■ **Goal of the exercise**
Ignoring the images, restate the records below word for word.

■ **Extracted records**
* * * *

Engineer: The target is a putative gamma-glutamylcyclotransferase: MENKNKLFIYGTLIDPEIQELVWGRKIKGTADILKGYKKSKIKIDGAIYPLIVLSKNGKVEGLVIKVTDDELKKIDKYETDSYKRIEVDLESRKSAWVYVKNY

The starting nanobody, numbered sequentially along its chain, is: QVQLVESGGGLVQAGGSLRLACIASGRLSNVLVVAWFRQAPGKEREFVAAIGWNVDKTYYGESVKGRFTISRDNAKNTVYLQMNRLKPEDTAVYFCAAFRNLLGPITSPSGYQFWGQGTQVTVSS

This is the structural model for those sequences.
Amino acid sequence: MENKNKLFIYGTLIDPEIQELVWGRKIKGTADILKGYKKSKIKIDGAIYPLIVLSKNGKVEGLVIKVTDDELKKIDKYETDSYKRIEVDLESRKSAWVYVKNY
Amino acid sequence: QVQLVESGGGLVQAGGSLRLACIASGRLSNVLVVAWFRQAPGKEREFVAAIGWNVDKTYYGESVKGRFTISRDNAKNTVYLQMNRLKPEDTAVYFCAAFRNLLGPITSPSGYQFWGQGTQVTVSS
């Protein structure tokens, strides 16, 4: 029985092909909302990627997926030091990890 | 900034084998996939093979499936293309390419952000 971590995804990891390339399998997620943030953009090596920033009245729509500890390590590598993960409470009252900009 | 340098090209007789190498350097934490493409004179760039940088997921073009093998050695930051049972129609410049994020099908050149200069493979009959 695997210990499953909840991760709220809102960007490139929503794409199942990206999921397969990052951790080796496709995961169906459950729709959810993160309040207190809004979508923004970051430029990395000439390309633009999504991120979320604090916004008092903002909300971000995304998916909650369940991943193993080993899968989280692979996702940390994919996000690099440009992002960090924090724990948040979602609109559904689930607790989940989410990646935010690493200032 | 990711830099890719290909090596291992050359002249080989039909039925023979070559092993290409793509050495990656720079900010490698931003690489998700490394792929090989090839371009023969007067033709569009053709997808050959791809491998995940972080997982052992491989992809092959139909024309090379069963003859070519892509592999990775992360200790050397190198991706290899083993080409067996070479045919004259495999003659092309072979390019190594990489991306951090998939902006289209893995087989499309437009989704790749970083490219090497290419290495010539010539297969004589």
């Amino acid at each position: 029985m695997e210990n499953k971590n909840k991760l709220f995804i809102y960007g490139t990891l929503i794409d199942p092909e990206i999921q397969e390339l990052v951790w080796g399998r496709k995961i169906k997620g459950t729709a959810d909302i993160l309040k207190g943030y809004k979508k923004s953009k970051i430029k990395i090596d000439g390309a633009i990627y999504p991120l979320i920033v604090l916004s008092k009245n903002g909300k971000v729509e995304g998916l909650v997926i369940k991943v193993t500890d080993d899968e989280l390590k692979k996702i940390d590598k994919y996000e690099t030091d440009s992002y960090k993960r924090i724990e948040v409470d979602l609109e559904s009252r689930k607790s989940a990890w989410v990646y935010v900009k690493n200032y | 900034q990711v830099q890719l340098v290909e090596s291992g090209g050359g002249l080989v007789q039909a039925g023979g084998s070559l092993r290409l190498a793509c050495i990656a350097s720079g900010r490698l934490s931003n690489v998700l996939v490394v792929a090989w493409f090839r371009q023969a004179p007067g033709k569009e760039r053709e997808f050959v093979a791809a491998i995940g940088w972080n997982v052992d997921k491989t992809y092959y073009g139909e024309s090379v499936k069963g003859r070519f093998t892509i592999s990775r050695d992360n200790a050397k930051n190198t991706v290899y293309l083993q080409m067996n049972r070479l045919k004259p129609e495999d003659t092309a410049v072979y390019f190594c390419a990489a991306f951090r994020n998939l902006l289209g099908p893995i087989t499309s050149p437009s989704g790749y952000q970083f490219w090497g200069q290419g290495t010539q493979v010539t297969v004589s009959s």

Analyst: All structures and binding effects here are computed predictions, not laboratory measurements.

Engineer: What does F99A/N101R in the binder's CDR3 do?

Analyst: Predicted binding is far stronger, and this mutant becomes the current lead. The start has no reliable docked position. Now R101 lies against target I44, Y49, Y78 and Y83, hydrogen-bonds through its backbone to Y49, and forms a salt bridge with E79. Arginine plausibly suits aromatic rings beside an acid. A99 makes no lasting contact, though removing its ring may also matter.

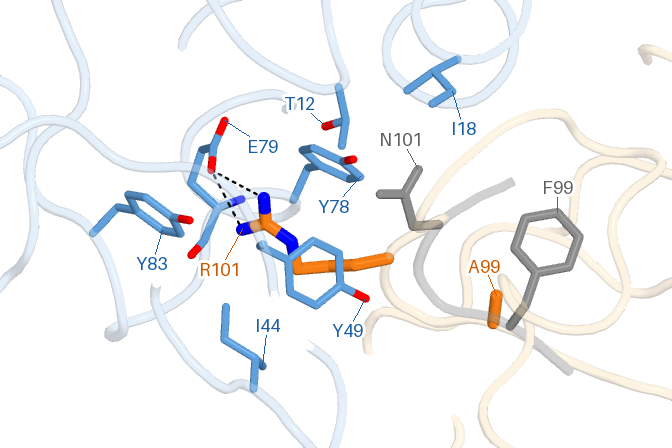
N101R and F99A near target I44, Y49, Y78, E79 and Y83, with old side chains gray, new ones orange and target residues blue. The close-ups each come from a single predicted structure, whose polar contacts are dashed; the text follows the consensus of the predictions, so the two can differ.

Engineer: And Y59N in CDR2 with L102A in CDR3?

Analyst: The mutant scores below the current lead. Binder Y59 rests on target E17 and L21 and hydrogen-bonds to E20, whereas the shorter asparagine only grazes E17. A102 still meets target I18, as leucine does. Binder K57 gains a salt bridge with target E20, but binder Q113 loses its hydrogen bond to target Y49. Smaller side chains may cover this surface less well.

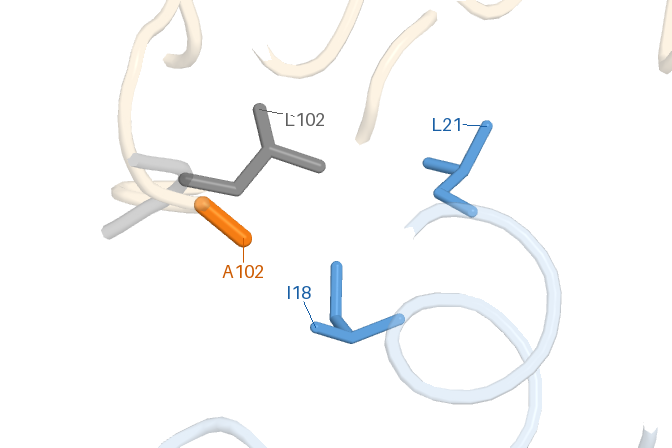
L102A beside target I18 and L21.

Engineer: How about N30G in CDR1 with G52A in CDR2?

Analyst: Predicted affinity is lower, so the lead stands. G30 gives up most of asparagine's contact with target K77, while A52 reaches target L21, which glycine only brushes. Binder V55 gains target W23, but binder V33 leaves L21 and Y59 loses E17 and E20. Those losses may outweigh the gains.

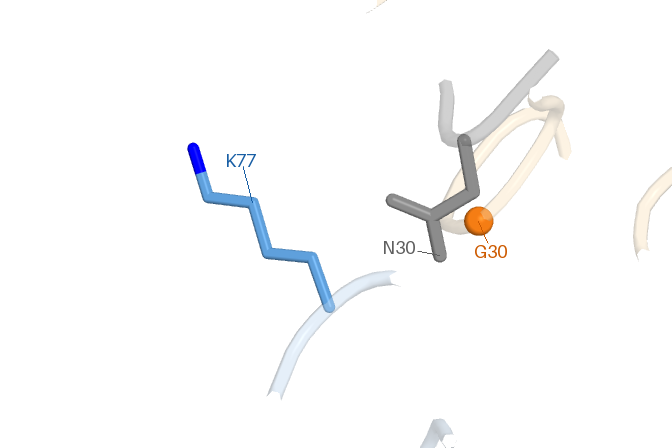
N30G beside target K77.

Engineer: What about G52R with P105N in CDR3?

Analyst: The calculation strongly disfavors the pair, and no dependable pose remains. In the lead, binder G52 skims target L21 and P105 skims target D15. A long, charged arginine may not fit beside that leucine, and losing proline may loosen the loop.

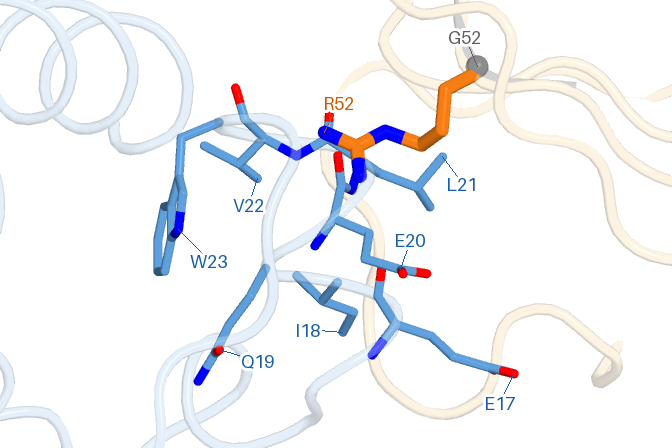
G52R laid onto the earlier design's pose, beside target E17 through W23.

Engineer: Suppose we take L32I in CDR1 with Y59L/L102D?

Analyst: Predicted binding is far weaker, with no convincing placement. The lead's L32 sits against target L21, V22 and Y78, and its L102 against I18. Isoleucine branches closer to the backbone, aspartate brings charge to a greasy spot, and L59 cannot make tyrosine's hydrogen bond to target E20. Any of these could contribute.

* * * *

■ **Written solution**
Engineer: The target is a putative gamma-glutamylcyclotransferase: MENKNKLFIYGTLIDPEIQELVWGRKIKGTADILKGYKKSKIKIDGAIYPLIVLSKNGKVEGLVIKVTDDELKKIDKYETDSYKRIEVDLESRKSAWVYVKNY

The starting nanobody, numbered sequentially along its chain, is: QVQLVESGGGLVQAGGSLRLACIASGRLSNVLVVAWFRQAPGKEREFVAAIGWNVDKTYYGESVKGRFTISRDNAKNTVYLQMNRLKPEDTAVYFCAAFRNLLGPITSPSGYQFWGQGTQVTVSS

This is the structural model for those sequences.
Amino acid sequence: MENKNKLFIYGTLIDPEIQELVWGRKIKGTADILKGYKKSKIKIDGAIYPLIVLSKNGKVEGLVIKVTDDELKKIDKYETDSYKRIEVDLESRKSAWVYVKNY
Amino acid sequence: QVQLVESGGGLVQAGGSLRLACIASGRLSNVLVVAWFRQAPGKEREFVAAIGWNVDKTYYGESVKGRFTISRDNAKNTVYLQMNRLKPEDTAVYFCAAFRNLLGPITSPSGYQFWGQGTQVTVSS
């Protein structure tokens, strides 16, 4: 029985092909909302990627997926030091990890 | 900034084998996939093979499936293309390419952000 971590995804990891390339399998997620943030953009090596920033009245729509500890390590590598993960409470009252900009 | 340098090209007789190498350097934490493409004179760039940088997921073009093998050695930051049972129609410049994020099908050149200069493979009959 695997210990499953909840991760709220809102960007490139929503794409199942990206999921397969990052951790080796496709995961169906459950729709959810993160309040207190809004979508923004970051430029990395000439390309633009999504991120979320604090916004008092903002909300971000995304998916909650369940991943193993080993899968989280692979996702940390994919996000690099440009992002960090924090724990948040979602609109559904689930607790989940989410990646935010690493200032 | 990711830099890719290909090596291992050359002249080989039909039925023979070559092993290409793509050495990656720079900010490698931003690489998700490394792929090989090839371009023969007067033709569009053709997808050959791809491998995940972080997982052992491989992809092959139909024309090379069963003859070519892509592999990775992360200790050397190198991706290899083993080409067996070479045919004259495999003659092309072979390019190594990489991306951090998939902006289209893995087989499309437009989704790749970083490219090497290419290495010539010539297969004589």
């Amino acid at each position: 029985m695997e210990n499953k971590n909840k991760l709220f995804i809102y960007g490139t990891l929503i794409d199942p092909e990206i999921q397969e390339l990052v951790w080796g399998r496709k995961i169906k997620g459950t729709a959810d909302i993160l309040k207190g943030y809004k979508k923004s953009k970051i430029k990395i090596d000439g390309a633009i990627y999504p991120l979320i920033v604090l916004s008092k009245n903002g909300k971000v729509e995304g998916l909650v997926i369940k991943v193993t500890d080993d899968e989280l390590k692979k996702i940390d590598k994919y996000e690099t030091d440009s992002y960090k993960r924090i724990e948040v409470d979602l609109e559904s009252r689930k607790s989940a990890w989410v990646y935010v900009k690493n200032y | 900034q990711v830099q890719l340098v290909e090596s291992g090209g050359g002249l080989v007789q039909a039925g023979g084998s070559l092993r290409l190498a793509c050495i990656a350097s720079g900010r490698l934490s931003n690489v998700l996939v490394v792929a090989w493409f090839r371009q023969a004179p007067g033709k569009e760039r053709e997808f050959v093979a791809a491998i995940g940088w972080n997982v052992d997921k491989t992809y092959y073009g139909e024309s090379v499936k069963g003859r070519f093998t892509i592999s990775r050695d992360n200790a050397k930051n190198t991706v290899y293309l083993q080409m067996n049972r070479l045919k004259p129609e495999d003659t092309a410049v072979y390019f190594c390419a990489a991306f951090r994020n998939l902006l289209g099908p893995i087989t499309s050149p437009s989704g790749y952000q970083f490219w090497g200069q290419g290495t010539q493979v010539t297969v004589s009959s």

Analyst: All structures and binding effects here are computed predictions, not laboratory measurements.

Engineer: What does F99A/N101R in the binder's CDR3 do?

Analyst: Predicted binding is far stronger, and this mutant becomes the current lead. The start has no reliable docked position. Now R101 lies against target I44, Y49, Y78 and Y83, hydrogen-bonds through its backbone to Y49, and forms a salt bridge with E79. Arginine plausibly suits aromatic rings beside an acid. A99 makes no lasting contact, though removing its ring may also matter.

N101R and F99A near target I44, Y49, Y78, E79 and Y83, with old side chains gray, new ones orange and target residues blue. The close-ups each come from a single predicted structure, whose polar contacts are dashed; the text follows the consensus of the predictions, so the two can differ.

Engineer: And Y59N in CDR2 with L102A in CDR3?

Analyst: The mutant scores below the current lead. Binder Y59 rests on target E17 and L21 and hydrogen-bonds to E20, whereas the shorter asparagine only grazes E17. A102 still meets target I18, as leucine does. Binder K57 gains a salt bridge with target E20, but binder Q113 loses its hydrogen bond to target Y49. Smaller side chains may cover this surface less well.

L102A beside target I18 and L21.

Engineer: How about N30G in CDR1 with G52A in CDR2?

Analyst: Predicted affinity is lower, so the lead stands. G30 gives up most of asparagine's contact with target K77, while A52 reaches target L21, which glycine only brushes. Binder V55 gains target W23, but binder V33 leaves L21 and Y59 loses E17 and E20. Those losses may outweigh the gains.

N30G beside target K77.

Engineer: What about G52R with P105N in CDR3?

Analyst: The calculation strongly disfavors the pair, and no dependable pose remains. In the lead, binder G52 skims target L21 and P105 skims target D15. A long, charged arginine may not fit beside that leucine, and losing proline may loosen the loop.

G52R laid onto the earlier design's pose, beside target E17 through W23.

Engineer: Suppose we take L32I in CDR1 with Y59L/L102D?

Analyst: Predicted binding is far weaker, with no convincing placement. The lead's L32 sits against target L21, V22 and Y78, and its L102 against I18. Isoleucine branches closer to the backbone, aspartate brings charge to a greasy spot, and L59 cannot make tyrosine's hydrogen bond to target E20. Any of these could contribute.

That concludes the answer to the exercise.